Exercise directions: Answer with the number of lines in the listing below that contain the word "contacts", and nothing else.

Supplied records:
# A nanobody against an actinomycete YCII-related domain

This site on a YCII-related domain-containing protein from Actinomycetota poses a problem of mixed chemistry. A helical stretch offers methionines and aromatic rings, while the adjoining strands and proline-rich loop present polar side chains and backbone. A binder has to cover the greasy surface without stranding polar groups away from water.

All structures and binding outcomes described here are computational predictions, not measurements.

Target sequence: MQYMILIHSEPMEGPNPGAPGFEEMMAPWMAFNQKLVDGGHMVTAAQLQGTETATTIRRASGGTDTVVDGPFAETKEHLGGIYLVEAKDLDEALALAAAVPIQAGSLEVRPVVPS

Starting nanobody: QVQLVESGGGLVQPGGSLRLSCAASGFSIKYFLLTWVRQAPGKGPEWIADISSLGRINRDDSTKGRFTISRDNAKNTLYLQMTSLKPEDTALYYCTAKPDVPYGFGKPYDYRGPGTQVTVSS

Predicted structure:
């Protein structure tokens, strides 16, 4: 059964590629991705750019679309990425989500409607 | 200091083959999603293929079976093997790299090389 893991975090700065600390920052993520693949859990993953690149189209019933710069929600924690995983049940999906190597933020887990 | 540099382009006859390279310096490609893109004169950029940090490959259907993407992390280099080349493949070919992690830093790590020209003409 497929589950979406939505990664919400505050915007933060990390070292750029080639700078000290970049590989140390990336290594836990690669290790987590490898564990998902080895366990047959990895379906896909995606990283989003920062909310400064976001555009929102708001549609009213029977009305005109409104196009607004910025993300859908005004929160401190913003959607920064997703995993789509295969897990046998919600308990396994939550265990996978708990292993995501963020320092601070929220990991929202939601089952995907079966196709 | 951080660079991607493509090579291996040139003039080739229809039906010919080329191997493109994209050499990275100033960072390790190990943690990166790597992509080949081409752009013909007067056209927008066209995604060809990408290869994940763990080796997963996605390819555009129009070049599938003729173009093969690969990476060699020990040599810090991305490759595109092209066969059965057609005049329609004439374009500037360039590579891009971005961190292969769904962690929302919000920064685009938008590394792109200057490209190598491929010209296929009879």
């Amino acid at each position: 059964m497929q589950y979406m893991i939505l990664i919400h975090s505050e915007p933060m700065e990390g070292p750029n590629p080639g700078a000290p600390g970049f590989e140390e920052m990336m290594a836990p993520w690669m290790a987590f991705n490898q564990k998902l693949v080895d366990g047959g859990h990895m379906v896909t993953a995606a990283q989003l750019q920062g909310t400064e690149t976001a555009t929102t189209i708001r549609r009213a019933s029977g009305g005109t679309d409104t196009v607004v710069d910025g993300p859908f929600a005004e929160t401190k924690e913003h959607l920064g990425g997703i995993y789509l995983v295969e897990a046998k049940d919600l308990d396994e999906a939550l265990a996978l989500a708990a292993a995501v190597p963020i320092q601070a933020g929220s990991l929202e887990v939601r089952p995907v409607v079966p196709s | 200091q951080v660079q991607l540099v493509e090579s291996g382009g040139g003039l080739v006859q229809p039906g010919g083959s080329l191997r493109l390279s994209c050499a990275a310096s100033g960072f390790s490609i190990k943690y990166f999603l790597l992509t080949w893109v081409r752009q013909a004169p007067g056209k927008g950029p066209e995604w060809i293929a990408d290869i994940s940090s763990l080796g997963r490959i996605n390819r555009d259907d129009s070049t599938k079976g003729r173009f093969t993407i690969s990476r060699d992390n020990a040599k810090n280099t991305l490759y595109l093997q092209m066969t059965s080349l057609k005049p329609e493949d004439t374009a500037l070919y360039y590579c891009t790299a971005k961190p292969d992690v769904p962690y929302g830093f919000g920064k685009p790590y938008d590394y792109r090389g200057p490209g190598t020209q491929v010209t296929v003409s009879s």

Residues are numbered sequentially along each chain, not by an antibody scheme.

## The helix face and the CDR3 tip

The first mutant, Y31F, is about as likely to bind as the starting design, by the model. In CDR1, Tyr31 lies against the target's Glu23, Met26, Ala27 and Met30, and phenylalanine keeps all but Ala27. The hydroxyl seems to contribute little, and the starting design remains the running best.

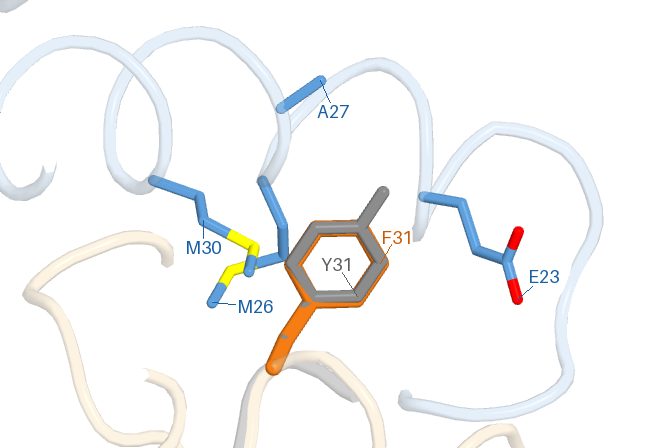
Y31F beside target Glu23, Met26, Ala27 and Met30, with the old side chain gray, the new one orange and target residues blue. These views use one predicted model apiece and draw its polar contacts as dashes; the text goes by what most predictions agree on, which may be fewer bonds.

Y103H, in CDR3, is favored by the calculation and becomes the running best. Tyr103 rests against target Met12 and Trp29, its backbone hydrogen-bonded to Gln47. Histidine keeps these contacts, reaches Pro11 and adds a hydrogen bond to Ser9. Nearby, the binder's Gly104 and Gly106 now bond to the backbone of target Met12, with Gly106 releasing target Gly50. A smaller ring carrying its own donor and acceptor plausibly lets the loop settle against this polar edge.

The completed task: 2